2. 45-45-90 triangle

  It is given to us that the square has a side length of one. A square has all equal sides and angles. Since a square has a sum of 360 degrees, each angle is 90 degrees. To get a special right triangle out of a square, you must cut the square in half diagonally. The special right triangle will be 45-45-90. Side A and B are equal to one (a given). In a 45-45-90 triangle, it is n, n, and n radical 2 accordingly. Since one is your "n", you can simply plug in 1 to n radical 2, which will give you radical 2 for the hypotheses. 

  You can also use the Pythagorean Theorem to find side C. Side A and B are both equal to one. As you solve for c^2, you get radical 2. Radical 2 cannot be simplified any further, so radical 2 is the side length for your hypotenuse. Remember, "n" is only a variable. You could have also plug in your side A or "n" to find the length of the hypotenuse. The variable "n" is a ratio for the special right triangle whether the side length is one or more than one. Thus, it is like a constant. The variable gives the special right triangle an approximate length. 

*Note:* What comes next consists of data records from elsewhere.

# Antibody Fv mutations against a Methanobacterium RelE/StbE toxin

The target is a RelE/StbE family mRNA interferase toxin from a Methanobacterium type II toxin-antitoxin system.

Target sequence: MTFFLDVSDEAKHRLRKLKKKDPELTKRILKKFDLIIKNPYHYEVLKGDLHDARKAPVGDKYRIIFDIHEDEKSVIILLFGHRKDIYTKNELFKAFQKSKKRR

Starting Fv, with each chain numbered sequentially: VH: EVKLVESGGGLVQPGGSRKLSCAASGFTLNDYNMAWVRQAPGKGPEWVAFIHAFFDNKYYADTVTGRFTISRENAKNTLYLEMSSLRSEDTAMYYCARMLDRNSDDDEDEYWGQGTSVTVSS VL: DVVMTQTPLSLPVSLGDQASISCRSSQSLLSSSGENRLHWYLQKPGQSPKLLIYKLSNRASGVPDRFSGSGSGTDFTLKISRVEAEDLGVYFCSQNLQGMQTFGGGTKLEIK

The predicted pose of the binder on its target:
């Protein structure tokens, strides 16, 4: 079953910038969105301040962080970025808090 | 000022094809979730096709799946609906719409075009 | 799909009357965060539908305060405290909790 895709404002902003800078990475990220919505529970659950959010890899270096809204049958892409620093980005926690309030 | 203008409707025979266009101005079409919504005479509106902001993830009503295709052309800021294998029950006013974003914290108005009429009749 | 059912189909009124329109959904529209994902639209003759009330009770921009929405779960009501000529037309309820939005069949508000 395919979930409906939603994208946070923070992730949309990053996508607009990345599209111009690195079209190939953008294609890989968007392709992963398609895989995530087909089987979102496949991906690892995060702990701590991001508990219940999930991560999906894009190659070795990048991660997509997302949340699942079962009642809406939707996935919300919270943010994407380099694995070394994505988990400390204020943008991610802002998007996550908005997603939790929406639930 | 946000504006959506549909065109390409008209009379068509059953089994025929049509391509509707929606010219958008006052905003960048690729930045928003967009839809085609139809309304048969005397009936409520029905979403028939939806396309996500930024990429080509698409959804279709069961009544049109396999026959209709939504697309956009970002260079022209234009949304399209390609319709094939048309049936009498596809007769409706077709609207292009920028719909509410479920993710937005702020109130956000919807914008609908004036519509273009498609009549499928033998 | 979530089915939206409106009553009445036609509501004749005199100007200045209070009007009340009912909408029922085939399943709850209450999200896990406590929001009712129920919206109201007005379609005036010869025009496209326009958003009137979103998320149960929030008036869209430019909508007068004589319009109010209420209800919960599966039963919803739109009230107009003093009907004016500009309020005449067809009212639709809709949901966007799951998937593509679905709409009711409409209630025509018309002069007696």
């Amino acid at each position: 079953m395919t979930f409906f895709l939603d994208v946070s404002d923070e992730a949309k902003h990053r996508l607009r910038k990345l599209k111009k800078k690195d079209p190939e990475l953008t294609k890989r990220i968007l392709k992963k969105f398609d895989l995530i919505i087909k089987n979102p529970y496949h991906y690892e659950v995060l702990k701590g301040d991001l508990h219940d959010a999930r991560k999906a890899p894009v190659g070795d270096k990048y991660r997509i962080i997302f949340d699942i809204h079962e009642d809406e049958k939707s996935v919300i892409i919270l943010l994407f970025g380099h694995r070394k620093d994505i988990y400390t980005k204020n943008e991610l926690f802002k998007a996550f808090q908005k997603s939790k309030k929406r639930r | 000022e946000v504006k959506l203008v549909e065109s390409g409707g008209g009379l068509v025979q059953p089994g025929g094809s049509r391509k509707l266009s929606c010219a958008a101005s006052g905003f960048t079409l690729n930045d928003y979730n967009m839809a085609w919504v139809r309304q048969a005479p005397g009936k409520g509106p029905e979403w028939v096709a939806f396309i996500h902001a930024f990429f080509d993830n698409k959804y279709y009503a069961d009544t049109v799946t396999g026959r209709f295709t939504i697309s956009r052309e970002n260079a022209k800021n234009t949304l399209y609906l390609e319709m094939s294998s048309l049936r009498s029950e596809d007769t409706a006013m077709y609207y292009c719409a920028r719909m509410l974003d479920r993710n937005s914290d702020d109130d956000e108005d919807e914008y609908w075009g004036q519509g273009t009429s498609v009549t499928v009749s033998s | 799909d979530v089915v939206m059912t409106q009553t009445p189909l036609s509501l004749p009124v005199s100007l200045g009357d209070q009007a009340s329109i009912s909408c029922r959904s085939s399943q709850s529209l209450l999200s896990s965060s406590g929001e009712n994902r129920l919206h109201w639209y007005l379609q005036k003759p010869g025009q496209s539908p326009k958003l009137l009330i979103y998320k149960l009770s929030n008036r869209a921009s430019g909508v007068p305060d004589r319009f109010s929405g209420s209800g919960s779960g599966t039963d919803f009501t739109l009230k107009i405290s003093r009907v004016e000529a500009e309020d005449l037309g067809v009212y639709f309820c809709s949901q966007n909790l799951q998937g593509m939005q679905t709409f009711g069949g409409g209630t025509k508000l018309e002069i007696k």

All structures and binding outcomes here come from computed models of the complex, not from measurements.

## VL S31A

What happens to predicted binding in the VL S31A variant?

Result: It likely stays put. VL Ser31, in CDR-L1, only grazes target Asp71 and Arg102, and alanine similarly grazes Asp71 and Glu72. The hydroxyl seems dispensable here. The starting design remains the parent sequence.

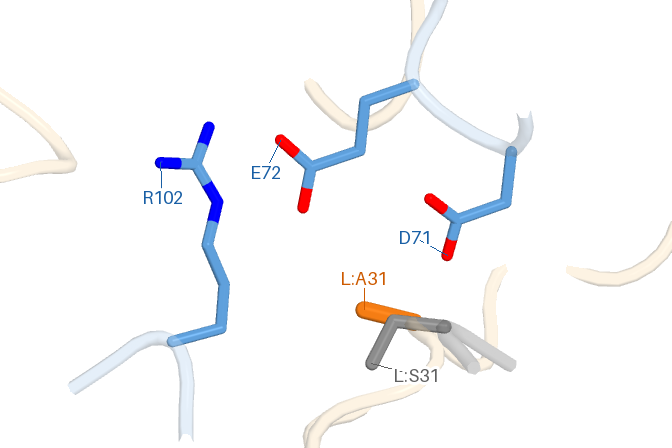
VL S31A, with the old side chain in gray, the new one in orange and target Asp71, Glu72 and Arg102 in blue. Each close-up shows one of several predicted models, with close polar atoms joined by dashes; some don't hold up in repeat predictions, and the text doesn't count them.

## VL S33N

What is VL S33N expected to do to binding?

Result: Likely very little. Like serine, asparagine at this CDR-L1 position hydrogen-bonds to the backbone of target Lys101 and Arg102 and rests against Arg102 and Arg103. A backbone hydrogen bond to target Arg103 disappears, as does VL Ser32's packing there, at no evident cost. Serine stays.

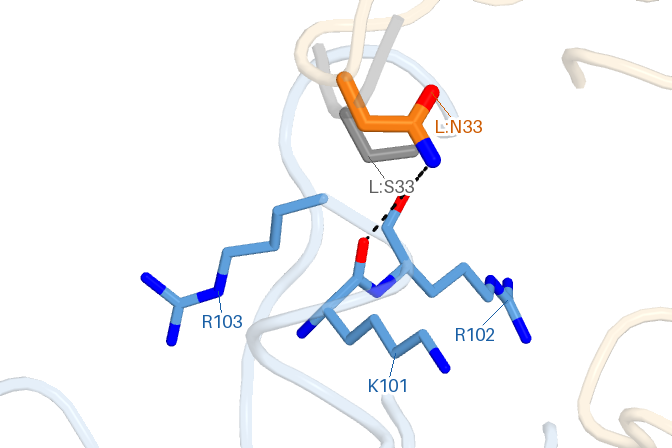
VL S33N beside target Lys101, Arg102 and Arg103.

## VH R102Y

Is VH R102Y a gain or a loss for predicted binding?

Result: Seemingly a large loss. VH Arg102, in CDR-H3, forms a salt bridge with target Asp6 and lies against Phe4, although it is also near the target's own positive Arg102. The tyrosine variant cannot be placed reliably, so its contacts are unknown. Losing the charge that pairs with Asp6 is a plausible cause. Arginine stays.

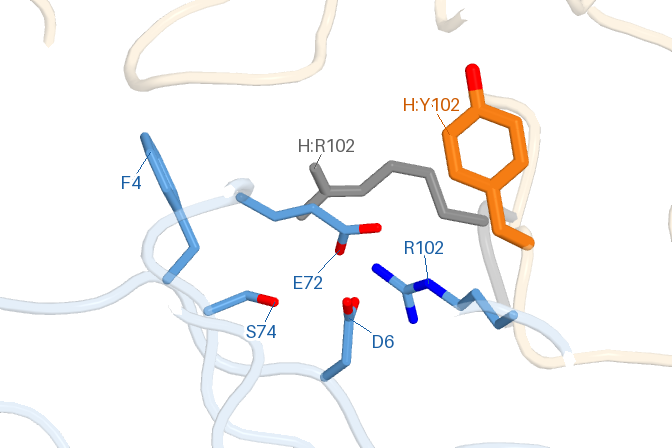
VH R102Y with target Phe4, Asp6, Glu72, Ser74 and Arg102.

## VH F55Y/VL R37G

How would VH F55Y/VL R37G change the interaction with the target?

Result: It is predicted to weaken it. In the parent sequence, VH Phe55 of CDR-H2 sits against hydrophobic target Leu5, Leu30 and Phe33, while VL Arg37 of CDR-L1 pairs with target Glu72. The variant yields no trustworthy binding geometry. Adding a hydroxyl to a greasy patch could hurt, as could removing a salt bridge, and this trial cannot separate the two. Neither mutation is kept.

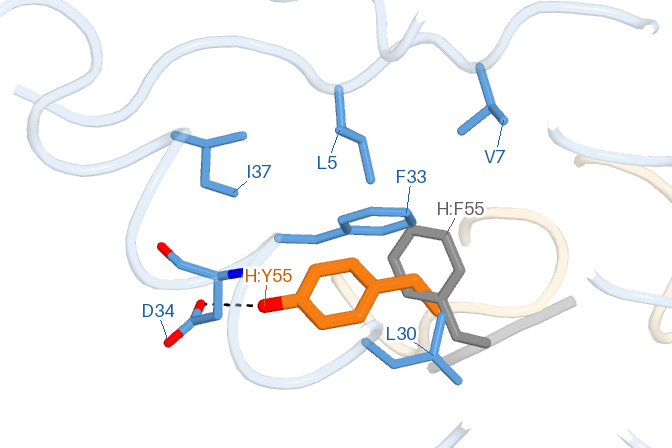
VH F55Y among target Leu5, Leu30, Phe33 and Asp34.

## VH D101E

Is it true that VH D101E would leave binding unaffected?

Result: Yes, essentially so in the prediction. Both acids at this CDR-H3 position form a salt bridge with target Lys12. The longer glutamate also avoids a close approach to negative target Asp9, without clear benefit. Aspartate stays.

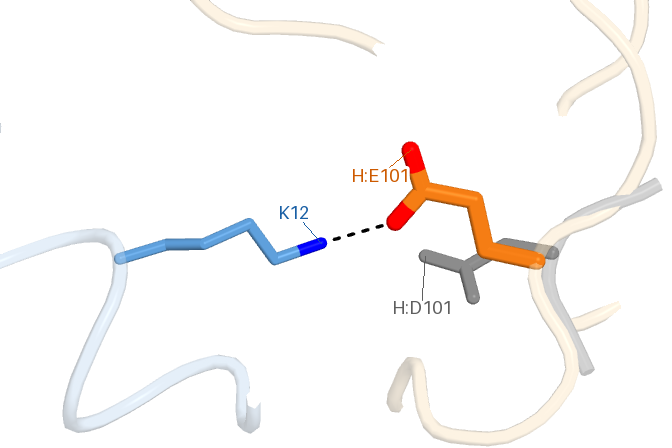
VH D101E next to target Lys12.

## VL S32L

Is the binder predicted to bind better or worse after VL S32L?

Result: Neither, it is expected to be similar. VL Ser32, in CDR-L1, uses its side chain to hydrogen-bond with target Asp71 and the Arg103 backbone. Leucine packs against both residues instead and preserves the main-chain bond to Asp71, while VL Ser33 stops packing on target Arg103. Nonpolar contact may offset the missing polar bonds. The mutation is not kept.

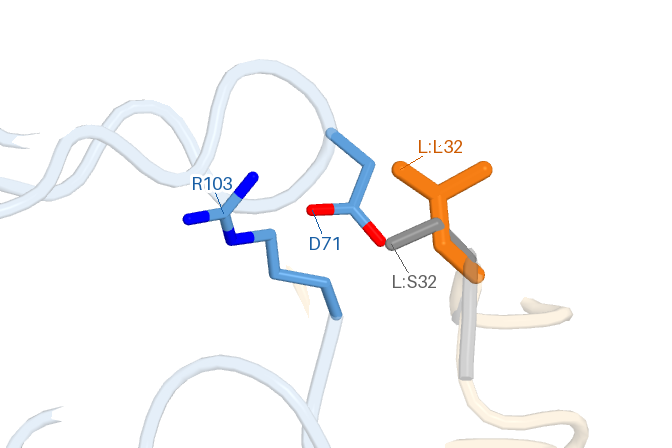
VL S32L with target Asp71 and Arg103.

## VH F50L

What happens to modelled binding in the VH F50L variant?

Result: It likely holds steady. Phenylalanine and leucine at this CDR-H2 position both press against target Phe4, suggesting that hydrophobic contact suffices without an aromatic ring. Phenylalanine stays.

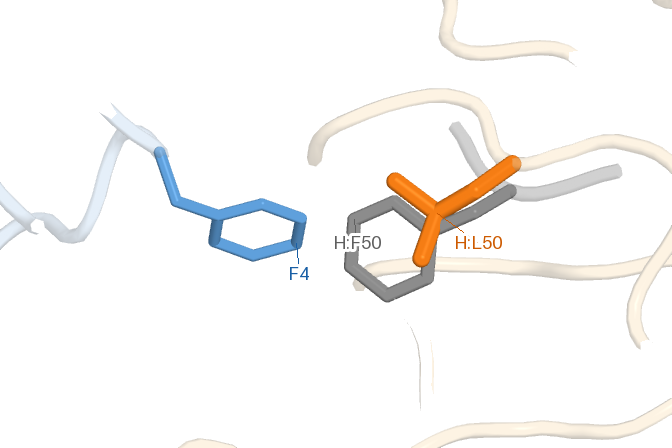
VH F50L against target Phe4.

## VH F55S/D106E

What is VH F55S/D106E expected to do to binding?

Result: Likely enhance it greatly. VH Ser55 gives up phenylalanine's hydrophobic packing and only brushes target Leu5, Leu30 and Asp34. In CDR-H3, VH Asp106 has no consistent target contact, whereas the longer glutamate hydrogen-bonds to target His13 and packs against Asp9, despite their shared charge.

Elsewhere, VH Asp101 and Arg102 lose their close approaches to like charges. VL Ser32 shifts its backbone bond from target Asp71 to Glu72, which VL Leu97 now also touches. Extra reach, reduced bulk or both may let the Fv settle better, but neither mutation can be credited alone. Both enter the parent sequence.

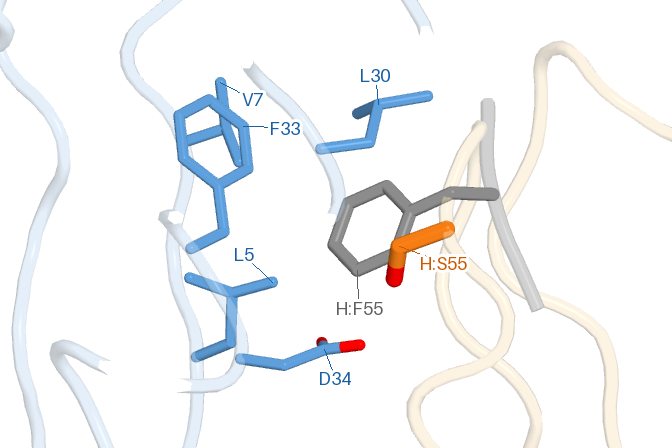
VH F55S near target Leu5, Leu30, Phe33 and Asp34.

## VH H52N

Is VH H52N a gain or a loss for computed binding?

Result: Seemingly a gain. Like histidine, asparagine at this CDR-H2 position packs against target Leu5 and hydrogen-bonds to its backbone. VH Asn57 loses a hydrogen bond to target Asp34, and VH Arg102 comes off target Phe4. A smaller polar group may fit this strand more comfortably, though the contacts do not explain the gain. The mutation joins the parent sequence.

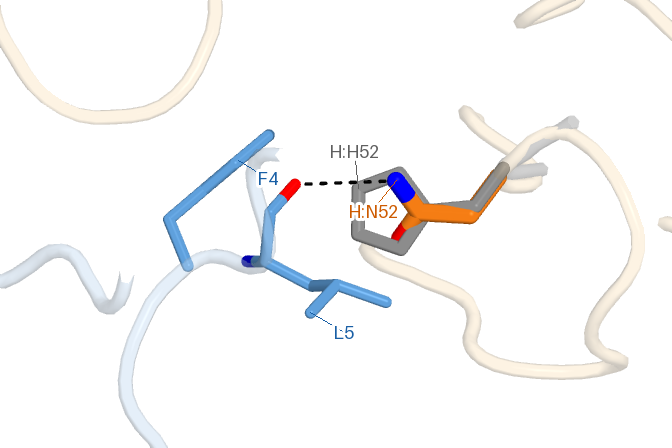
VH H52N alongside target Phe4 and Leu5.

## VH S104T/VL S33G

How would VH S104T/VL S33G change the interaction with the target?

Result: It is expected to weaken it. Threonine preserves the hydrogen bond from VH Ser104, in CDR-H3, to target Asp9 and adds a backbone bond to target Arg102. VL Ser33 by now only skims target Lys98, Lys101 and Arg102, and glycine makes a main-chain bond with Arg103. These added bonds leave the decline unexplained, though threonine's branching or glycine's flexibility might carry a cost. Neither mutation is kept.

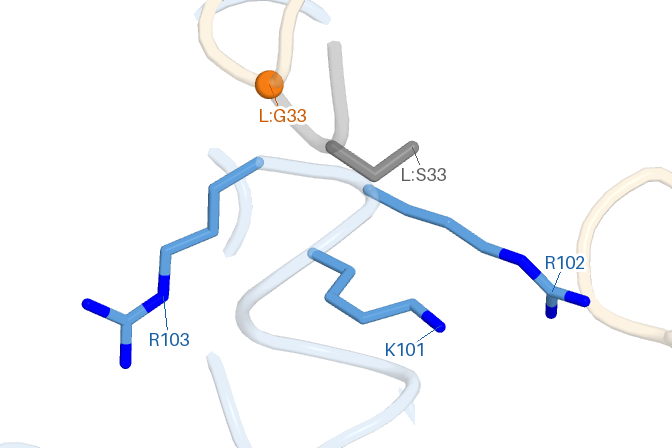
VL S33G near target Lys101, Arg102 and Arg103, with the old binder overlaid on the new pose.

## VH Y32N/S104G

INQUIRY ACTIVITY REFLECTION

1. SOMETHING I NEVER NOTICED BEFORE ABOUT SPECIAL RIGHT TRIANGLES IS how we can derive these triangles to fully understand why the variable "n" is so important. Once you know how to apply "n" and the Pythagorean Theorem, it becomes a lot easier to find the side length.

2. BEING ABLE TO DERIVE THESE PATTERNS MYSELF AIDS IN MY LEARNING BECAUSE I can fully understand how a special right triangle functions and use this knowledge to apply to concept 7 and 8. I can also fully recognize where these special right triangles come from. I will forever remember the variable "n" and the patterns that these triangles contributed.